What the exercise asks >> Would you work out how many of the lines below hold "binding" and reply with nothing but the number?

===== Source data =====

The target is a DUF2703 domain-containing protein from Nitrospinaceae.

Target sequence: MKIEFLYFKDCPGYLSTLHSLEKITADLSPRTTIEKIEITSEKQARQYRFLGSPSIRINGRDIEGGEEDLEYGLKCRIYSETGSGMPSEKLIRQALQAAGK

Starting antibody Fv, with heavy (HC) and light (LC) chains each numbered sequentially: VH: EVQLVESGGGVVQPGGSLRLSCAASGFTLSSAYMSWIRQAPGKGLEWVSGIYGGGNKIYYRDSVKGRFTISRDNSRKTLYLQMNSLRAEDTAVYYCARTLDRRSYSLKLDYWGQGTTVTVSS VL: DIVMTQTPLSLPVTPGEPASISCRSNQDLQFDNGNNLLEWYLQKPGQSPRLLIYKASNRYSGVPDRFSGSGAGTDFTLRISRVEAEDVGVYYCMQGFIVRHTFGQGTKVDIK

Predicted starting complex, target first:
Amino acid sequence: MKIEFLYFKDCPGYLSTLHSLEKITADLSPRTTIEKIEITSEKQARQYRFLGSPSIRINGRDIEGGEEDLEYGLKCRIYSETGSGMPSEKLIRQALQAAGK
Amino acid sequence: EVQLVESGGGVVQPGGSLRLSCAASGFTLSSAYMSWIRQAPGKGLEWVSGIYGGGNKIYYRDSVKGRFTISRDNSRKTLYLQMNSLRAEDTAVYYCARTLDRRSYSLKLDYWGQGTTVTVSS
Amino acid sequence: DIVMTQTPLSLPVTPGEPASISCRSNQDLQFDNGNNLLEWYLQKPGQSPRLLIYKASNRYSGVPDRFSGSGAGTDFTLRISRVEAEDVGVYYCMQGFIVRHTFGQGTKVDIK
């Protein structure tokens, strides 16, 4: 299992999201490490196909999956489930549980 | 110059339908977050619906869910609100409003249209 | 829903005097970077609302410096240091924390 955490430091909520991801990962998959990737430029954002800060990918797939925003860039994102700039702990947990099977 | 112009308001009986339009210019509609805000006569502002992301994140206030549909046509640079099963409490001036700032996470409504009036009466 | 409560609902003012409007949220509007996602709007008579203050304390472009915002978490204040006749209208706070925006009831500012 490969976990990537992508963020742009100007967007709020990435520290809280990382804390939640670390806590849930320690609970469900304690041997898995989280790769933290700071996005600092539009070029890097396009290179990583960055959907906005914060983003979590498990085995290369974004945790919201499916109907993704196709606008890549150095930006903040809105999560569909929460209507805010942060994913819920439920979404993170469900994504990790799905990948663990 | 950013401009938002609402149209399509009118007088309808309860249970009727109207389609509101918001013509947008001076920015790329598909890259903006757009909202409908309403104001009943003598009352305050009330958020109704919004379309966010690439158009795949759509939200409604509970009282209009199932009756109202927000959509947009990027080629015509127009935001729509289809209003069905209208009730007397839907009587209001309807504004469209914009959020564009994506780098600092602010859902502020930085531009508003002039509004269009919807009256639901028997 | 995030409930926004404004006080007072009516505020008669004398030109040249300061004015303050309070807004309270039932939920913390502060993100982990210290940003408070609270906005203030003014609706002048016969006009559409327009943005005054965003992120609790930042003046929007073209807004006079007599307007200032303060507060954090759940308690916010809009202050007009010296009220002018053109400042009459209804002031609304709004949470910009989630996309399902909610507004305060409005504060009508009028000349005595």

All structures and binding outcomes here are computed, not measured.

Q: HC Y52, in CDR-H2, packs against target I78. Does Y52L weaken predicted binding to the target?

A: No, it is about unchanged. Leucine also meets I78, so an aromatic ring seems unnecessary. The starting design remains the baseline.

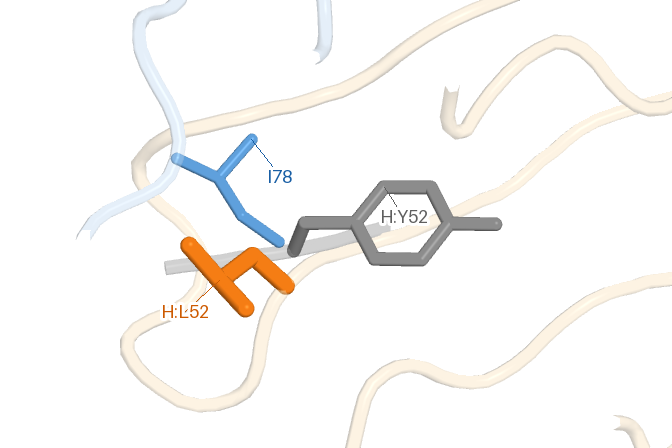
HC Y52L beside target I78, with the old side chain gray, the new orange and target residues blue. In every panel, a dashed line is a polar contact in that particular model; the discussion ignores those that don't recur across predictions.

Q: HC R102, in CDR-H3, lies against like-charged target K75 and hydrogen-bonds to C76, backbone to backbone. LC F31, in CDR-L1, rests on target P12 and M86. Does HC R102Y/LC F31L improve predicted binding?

=====

Exercise solution >> 3